At least I’ve learned a couple things from this first stage of my experiment: 1) For any more bright ideas I might have – go more slowly! 2) I need to think up some contingency plans for how Baka and I will cope if there are any ice storms this winter. We’re not exactly located in a high priority area for the power companies to come rushing in and fix downed lines. I’ve got time to think about this, it doesn’t truly get cold here till January. and 3) Any future home of mine simply must have a working (or repairable) chimney. Preferably with a wood stove, but I can always get one installed if I must.

I’m trying to cut back my electricity use, specifically heating and cooling. Both to help lower my electric bill and to feel the seasons more as the actually are.

This summer my double coated bernese mountain dog, Baka, and I tested our ability to exist comfortably while using less air conditioning.

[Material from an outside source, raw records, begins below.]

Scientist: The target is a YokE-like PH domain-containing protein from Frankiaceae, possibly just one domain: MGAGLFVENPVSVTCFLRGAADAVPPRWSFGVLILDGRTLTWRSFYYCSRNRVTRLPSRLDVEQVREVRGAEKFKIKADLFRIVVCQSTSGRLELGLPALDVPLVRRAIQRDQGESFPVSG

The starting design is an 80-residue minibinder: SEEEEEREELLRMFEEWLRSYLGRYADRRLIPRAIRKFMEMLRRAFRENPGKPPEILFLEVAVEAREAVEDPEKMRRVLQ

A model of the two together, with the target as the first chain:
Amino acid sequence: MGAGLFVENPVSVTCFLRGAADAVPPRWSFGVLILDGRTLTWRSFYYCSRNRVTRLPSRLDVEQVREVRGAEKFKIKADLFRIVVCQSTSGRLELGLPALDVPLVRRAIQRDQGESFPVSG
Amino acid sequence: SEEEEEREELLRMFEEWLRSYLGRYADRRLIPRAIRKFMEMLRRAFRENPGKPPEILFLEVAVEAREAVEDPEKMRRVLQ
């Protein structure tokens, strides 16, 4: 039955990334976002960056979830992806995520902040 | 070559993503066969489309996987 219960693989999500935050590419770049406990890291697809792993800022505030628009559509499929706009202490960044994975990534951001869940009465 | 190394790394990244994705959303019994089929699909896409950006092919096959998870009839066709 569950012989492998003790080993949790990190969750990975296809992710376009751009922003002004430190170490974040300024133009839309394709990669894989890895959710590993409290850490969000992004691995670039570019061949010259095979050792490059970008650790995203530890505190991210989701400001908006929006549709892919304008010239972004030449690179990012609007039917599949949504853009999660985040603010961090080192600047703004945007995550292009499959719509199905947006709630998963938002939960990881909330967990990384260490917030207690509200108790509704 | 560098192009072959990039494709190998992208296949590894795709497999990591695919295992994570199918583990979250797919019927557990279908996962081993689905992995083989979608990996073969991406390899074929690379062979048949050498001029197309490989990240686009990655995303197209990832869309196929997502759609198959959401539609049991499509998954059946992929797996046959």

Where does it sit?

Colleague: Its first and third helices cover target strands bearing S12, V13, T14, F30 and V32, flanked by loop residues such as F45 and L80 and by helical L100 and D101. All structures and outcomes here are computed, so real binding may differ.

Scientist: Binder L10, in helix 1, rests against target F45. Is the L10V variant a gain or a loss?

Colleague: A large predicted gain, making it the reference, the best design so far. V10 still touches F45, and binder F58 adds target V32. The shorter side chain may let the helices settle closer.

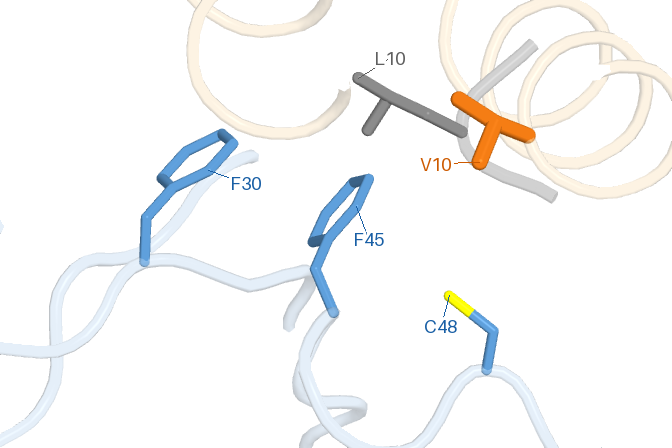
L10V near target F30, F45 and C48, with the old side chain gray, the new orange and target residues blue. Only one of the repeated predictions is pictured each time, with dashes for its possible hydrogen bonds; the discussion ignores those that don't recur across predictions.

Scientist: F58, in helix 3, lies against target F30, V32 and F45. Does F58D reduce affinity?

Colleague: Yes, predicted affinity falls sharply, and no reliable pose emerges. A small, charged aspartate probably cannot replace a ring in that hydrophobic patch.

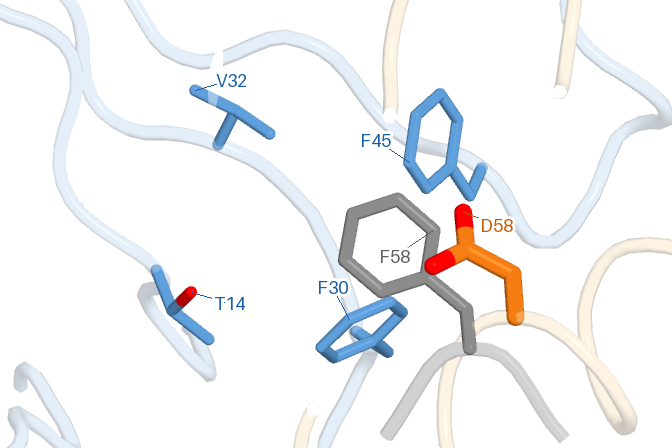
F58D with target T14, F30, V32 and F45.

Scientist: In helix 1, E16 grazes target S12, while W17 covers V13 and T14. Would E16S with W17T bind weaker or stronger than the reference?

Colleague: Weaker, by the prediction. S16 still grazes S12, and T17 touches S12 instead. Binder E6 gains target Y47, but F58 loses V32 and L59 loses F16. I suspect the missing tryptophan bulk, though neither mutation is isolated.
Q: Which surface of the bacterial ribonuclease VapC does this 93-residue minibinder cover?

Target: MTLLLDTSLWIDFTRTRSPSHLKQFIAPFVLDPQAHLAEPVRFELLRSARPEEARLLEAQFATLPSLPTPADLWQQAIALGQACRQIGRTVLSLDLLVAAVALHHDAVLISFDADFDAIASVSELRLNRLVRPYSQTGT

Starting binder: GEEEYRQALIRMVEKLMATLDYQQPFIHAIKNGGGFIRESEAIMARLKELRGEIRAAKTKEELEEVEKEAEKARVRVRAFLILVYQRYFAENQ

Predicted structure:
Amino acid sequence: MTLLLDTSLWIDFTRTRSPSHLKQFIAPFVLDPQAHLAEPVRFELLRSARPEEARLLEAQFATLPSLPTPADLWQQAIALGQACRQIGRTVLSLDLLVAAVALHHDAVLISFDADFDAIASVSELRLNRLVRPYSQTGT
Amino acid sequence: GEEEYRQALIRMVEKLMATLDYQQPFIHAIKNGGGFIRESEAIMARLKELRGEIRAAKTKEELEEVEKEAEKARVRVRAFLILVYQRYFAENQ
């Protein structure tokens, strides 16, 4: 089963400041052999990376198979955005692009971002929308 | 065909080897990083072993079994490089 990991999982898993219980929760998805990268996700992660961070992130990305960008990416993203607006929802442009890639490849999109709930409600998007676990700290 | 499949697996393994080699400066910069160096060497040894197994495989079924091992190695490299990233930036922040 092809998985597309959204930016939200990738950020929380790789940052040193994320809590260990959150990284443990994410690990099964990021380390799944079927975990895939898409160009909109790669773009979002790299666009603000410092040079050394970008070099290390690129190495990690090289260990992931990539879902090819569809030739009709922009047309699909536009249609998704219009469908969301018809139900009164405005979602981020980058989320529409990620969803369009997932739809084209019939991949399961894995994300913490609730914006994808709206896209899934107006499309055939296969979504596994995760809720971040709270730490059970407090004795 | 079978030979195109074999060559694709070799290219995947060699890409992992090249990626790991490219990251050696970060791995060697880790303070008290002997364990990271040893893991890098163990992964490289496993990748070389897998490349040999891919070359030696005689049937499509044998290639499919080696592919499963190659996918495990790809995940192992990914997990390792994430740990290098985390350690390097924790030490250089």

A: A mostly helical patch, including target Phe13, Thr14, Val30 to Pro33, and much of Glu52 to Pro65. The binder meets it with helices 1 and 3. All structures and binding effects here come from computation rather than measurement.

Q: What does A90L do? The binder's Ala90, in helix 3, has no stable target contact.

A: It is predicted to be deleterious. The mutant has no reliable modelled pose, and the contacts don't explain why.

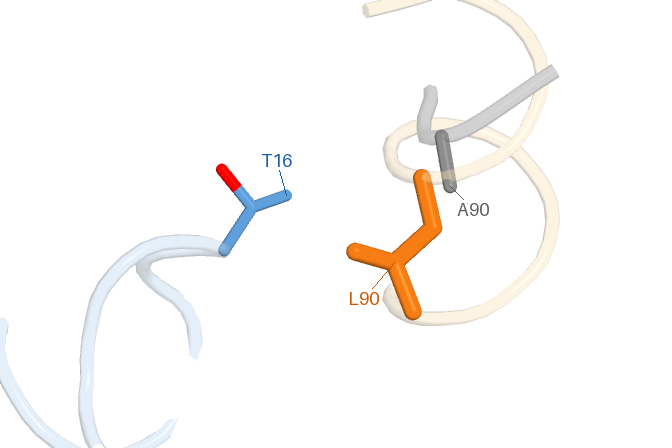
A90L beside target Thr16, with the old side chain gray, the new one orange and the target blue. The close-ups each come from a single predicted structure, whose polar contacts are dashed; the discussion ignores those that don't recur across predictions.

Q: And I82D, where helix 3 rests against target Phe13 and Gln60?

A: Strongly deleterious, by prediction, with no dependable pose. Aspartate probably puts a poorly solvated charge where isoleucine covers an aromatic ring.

It was fairly successful for a first attempt, though I had to go slowly as berners are sensitive to heat. We started with the air conditioner set somewhere between 70 and 75 degrees and gradually worked our way to up to leaving it set at 80 degrees. I think if this apartment had a ceiling fan we could have done better even. Baka informed me one August afternoon, that up to 80 degrees is alright, as long as there are frozen doggie treats to enjoy (or any kind of treats for that matter) – but over 80 degrees simply isn’t happening until we have our own place and some nice strong ceiling fans.

Now that the weather has shifted to a temperature more after Baka’s own heart (and fluffiness), I’m the one testing my temperature setting tolerance. I’m starting with the heat set at 60 degrees. I’m in an upstairs, center apartment, with a nice skylight and decent windows. So far the apartment seems to warm itself up to quite nicely, I haven’t heard the heat turn on yet (and I did test it to be sure it could). Colder weather is on the way though, so we’ll see how I cope, or if I wuss out and start pushing the thermometer higher.

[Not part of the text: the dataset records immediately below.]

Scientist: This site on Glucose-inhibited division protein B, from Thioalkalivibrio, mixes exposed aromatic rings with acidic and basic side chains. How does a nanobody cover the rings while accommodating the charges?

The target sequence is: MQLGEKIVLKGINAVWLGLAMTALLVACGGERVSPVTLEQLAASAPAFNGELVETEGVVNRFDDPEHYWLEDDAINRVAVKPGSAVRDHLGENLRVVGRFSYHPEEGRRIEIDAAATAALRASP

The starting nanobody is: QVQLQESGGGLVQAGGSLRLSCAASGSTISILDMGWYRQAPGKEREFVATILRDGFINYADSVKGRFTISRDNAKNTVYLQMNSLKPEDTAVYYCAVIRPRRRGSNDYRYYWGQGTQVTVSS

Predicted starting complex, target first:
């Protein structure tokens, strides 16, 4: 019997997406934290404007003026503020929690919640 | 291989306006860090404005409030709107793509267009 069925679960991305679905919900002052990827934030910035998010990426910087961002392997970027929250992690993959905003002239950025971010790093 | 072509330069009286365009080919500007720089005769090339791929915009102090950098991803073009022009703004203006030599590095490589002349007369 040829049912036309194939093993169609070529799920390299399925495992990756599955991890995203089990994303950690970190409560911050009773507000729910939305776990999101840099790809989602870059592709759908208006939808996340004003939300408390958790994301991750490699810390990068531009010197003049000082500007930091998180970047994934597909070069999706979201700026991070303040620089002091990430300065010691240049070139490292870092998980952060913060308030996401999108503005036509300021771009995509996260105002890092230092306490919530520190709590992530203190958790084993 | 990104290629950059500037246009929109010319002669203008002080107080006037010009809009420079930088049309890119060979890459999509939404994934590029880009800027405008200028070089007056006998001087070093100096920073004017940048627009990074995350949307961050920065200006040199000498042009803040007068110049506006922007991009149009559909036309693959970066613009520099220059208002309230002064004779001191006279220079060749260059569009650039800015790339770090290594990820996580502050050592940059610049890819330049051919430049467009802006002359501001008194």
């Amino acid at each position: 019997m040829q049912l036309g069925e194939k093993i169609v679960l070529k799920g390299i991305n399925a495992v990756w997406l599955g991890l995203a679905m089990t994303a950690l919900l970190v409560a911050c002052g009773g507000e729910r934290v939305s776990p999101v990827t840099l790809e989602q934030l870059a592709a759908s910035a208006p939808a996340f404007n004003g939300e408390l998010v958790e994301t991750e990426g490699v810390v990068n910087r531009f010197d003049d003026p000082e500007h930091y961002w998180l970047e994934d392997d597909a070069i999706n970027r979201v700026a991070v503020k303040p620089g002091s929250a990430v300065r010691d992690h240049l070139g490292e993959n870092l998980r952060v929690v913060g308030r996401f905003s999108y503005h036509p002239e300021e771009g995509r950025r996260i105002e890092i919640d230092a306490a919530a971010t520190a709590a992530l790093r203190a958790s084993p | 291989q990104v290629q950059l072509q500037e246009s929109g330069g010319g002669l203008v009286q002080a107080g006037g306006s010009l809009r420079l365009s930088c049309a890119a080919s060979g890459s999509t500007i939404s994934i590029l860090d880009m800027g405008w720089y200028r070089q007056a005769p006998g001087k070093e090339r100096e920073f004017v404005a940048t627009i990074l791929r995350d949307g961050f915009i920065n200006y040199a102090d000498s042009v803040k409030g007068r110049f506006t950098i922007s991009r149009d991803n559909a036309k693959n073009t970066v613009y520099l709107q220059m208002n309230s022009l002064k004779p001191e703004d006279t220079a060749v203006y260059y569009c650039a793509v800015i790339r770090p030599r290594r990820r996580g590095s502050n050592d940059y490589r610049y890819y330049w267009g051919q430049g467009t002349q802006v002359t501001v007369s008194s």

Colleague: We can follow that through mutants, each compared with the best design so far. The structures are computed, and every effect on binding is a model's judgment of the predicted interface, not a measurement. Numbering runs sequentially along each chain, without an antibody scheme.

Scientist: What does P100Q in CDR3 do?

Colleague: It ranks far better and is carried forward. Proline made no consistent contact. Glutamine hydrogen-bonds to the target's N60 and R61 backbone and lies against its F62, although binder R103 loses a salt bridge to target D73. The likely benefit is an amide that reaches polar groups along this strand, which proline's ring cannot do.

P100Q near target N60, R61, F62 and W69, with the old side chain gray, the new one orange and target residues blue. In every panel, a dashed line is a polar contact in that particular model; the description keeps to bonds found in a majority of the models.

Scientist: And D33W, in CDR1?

One bonus to living in a colder apartment… more occasions to wear the things I’ve knit. Even better, an excuse to knit more! So tonight I dug around in my yarn stash and picked out two kinds of wool to make my very first pair of slippers. I’m not by nature a slipper person. I feel more at home walking around barefoot. The apartment has been getting down to 62 degrees over night though. For the most part, I still feel plenty warm. I even find I like that little bit of a nip in the air that hints at winter coming, reminds me to make myself a cup of tea in the morning or treat myself to a hot cocoa at night. The toes however, oh the toes do get cold on these hardwood floors. Therefor, slippers must be knit!